#### What you have to do:
Which lines run from the line with "The binder starts" through the line with "Solution: The variant" in the entries below? Print them exactly, both ends included, and nothing more.
*** Block opens ***
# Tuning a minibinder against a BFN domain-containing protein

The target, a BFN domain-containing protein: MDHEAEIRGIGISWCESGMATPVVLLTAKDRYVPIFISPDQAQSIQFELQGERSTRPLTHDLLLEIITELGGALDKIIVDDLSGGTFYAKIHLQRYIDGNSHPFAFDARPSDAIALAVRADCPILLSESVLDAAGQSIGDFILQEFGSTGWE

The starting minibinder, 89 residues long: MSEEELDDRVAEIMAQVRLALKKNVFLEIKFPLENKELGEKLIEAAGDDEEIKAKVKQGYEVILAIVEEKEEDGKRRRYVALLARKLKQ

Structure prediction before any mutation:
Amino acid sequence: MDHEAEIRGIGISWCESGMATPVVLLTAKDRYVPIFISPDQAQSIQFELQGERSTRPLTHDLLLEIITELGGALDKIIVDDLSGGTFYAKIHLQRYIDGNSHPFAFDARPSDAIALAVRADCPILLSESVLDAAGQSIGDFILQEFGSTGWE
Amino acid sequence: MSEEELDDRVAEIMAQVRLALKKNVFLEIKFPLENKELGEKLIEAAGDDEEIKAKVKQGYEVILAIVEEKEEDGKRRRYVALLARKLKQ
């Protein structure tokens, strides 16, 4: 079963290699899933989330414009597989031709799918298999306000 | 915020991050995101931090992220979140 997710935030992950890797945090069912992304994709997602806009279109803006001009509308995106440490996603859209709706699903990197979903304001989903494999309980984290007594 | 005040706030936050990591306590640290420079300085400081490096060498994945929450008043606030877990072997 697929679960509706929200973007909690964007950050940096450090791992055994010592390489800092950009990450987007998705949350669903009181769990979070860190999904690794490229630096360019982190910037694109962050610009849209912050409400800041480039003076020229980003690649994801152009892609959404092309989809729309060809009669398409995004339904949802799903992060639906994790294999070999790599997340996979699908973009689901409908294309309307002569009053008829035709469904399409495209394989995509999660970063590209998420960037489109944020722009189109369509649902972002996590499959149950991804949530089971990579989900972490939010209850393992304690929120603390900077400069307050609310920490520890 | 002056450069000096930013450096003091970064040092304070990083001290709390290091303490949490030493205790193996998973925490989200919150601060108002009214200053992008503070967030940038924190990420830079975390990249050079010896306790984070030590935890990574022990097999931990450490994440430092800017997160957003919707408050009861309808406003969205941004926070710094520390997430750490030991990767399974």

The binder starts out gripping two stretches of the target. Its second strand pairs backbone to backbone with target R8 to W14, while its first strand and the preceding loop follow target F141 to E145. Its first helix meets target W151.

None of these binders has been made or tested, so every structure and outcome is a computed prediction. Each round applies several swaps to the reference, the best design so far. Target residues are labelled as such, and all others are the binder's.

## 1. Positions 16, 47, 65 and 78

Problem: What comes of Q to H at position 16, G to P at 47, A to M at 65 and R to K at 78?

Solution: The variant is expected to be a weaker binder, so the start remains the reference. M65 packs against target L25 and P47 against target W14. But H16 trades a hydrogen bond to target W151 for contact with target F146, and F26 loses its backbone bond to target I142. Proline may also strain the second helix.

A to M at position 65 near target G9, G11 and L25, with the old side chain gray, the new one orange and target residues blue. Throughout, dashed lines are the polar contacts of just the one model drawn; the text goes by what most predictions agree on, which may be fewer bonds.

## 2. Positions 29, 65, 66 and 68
*** Block closes ***
*** Block opens ***
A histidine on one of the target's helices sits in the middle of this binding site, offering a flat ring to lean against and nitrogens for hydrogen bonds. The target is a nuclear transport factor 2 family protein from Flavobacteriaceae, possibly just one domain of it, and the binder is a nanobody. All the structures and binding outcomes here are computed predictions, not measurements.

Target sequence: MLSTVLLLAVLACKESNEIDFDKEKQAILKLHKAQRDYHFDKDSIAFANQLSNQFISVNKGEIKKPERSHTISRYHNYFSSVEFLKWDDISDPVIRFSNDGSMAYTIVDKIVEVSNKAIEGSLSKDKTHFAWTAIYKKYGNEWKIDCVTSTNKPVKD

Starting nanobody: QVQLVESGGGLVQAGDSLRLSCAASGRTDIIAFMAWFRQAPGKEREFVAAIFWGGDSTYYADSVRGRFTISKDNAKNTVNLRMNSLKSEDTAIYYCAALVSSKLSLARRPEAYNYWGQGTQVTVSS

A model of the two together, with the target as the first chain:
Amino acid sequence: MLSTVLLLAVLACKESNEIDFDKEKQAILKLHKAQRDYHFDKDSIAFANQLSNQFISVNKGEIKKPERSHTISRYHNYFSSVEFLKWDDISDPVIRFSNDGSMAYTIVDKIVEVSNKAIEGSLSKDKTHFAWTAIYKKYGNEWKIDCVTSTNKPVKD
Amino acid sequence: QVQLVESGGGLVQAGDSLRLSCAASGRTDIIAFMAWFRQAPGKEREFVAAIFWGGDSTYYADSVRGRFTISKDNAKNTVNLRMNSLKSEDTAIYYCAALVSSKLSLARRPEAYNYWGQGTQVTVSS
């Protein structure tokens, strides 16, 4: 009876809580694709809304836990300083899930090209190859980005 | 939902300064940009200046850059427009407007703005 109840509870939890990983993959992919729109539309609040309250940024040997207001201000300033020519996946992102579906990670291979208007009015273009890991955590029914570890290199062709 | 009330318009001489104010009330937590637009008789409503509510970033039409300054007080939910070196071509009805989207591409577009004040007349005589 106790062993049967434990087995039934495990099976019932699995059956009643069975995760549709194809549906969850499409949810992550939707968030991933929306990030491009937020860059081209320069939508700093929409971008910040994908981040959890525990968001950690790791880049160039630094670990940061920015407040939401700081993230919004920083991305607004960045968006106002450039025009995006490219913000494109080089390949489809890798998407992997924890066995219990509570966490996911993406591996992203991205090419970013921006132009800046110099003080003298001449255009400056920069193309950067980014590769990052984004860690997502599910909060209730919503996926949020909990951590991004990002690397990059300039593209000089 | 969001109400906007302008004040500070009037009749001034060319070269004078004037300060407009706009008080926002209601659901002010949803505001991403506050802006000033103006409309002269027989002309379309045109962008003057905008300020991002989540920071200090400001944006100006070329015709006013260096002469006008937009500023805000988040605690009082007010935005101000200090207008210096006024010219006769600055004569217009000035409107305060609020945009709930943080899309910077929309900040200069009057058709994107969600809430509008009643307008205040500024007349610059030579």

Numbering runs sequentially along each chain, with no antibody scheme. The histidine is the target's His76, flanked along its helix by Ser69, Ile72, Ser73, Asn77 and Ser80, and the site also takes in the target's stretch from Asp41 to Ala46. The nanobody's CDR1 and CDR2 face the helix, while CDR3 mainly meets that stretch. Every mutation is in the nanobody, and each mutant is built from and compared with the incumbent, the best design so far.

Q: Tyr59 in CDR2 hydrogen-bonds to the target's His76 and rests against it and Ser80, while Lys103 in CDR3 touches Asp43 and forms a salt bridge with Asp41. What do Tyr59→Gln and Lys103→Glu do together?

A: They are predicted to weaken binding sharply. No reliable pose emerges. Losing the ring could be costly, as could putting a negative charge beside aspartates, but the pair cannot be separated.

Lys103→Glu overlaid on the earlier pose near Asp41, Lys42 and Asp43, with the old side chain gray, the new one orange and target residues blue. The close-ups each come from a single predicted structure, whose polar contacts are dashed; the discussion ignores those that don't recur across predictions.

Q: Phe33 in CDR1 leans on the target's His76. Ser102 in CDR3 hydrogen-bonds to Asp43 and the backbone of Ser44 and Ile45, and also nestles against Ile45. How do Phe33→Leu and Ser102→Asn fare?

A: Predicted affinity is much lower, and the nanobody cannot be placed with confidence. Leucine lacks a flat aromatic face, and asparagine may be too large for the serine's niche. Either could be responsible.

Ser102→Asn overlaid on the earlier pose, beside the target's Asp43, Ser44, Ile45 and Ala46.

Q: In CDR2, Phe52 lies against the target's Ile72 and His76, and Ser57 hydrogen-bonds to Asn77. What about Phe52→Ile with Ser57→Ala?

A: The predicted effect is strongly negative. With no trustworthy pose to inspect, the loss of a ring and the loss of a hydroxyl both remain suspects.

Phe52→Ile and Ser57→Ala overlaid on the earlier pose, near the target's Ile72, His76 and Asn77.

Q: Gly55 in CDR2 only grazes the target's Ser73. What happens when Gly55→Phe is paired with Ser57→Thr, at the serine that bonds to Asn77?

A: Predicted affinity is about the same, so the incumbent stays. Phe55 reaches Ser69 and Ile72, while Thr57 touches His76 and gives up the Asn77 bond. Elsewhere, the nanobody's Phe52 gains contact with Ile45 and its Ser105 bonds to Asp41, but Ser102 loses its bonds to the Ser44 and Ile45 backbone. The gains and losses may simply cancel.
*** Block closes ***
#### Written reply:
The binder starts out gripping two stretches of the target. Its second strand pairs backbone to backbone with target R8 to W14, while its first strand and the preceding loop follow target F141 to E145. Its first helix meets target W151.

None of these binders has been made or tested, so every structure and outcome is a computed prediction. Each round applies several swaps to the reference, the best design so far. Target residues are labelled as such, and all others are the binder's.

## 1. Positions 16, 47, 65 and 78

Problem: What comes of Q to H at position 16, G to P at 47, A to M at 65 and R to K at 78?

Solution: The variant is expected to be a weaker binder, so the start remains the reference. M65 packs against target L25 and P47 against target W14. But H16 trades a hydrogen bond to target W151 for contact with target F146, and F26 loses its backbone bond to target I142. Proline may also strain the second helix.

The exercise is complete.